THF333431 / 1947 Ford Repair Truck at the Ralph Ellsworth Dealership, Garden City, Michigan, October 1946
This photo shows one of the AAA-affiliated wreckers that might've come to your aid in the late 1940s or early 1950s. In this case, it's a 1947 Ford.
THF304296 / Toy Truck, Used by James Greenhoe, 1937-1946
Children could play their own "roadside assistance" games with a toy truck like this one, made circa 1940.
Keeping Children Safe
THF153486 / Automobile Club of Michigan Safety Patrol Armband, 1950-1960
Speaking of children, one of AAA's most important initiatives is its School Safety Patrol program, established in 1920.
THF208042 / Music Sheet, "The Official Song of the Safety Patrol," 1937
Safety patrollers help adults in protecting students at crosswalks, and in bus and car drop-off and pick-up zones. Their dedicated efforts were celebrated in "Song of the Safety Patrol" from 1937.

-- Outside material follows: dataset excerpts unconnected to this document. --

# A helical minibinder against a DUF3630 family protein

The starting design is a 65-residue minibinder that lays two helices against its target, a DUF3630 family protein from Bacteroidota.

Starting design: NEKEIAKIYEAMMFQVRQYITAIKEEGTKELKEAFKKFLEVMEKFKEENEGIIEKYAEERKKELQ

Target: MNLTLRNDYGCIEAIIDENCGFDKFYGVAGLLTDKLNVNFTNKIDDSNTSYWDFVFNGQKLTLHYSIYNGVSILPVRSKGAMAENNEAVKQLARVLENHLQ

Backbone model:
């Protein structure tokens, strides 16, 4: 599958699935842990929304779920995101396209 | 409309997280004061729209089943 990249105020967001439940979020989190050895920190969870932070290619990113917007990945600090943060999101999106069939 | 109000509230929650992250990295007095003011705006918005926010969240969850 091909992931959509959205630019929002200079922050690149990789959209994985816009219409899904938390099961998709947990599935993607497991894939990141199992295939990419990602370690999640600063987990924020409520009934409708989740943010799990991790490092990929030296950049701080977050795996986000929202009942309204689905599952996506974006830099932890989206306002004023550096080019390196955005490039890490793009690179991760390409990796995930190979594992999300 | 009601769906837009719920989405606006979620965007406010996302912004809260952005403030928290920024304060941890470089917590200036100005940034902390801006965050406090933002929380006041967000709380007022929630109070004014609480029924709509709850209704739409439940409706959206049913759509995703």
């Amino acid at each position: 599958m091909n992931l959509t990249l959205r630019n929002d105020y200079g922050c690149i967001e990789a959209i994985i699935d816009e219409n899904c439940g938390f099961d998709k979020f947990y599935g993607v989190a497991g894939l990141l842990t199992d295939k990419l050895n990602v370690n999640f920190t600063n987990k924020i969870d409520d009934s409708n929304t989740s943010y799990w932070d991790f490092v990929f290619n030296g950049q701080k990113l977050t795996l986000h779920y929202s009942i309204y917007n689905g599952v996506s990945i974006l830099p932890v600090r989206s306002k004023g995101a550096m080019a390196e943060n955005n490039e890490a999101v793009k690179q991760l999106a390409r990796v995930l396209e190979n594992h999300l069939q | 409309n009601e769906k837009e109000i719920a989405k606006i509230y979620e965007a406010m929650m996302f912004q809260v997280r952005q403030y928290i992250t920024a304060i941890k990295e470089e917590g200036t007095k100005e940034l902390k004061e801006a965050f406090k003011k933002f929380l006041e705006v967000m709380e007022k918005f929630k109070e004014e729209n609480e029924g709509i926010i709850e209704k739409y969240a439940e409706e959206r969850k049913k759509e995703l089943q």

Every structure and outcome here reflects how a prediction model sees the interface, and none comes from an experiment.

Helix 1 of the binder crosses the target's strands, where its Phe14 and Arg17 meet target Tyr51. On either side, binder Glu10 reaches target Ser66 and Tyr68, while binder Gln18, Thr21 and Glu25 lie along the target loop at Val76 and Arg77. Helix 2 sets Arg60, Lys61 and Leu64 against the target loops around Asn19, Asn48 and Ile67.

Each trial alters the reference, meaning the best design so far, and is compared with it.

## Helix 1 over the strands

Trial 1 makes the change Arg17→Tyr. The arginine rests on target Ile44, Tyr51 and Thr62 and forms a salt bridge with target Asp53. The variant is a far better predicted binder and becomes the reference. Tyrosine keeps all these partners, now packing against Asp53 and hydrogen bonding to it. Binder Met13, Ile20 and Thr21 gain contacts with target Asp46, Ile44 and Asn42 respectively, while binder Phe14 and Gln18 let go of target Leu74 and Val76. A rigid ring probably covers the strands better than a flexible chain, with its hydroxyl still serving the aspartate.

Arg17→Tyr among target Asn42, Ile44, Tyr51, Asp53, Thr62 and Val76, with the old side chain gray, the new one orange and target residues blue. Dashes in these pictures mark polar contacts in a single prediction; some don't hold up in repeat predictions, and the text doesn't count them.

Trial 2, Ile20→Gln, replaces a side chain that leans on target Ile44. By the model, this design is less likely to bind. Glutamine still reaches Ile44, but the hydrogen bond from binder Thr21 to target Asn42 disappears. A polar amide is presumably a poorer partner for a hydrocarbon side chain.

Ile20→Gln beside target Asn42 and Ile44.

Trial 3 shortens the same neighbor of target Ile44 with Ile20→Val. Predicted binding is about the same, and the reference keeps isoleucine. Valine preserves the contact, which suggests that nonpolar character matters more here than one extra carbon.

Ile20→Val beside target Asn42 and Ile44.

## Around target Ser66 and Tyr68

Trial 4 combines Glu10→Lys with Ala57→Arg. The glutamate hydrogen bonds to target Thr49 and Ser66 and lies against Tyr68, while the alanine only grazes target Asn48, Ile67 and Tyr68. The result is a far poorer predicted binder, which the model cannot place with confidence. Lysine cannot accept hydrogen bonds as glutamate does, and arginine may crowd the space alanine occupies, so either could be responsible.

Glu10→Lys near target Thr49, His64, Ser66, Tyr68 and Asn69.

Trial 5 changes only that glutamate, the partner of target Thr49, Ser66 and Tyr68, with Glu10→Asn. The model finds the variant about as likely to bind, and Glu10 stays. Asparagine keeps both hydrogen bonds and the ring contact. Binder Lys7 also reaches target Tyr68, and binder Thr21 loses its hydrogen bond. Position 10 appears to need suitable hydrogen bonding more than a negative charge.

THF289667 / Detroit Police Officer Anthony Hosang Talks with Safety Patrol Students on a Tour of the Ford Rouge Plant, May 10, 1950
Here's a group of Detroit safety patrol members in 1950. They're listening to police officer Anthony Hosang as a part of a tour through Ford's Rouge Plant – a reward for a job well done.
Reaching Your Destination
THF104025 / "Official Highway Map of Michigan," Automobile Club of Michigan, 1934
AAA also helps drivers find their way by publishing road maps. Here's one showing the Detroit metro area in 1934. Many of the highway numbers are familiar, but their routes have changed.
THF136038 / Log and Map of Automobile Routes between Detroit-Gary and Chicago, 1942
Here's a map of routes between Detroit and Gary-Chicago in 1942. The northern-most route (then U.S. 12) parallels modern I-94.
THF151706 / Automobile Club of Michigan, "Know Michigan Better, Stay Longer," Sign, 1950-1960
AAA also promotes tourism, encouraging drivers to explore America – and their own states. Residents can "know Michigan better," and visitors can "stay longer."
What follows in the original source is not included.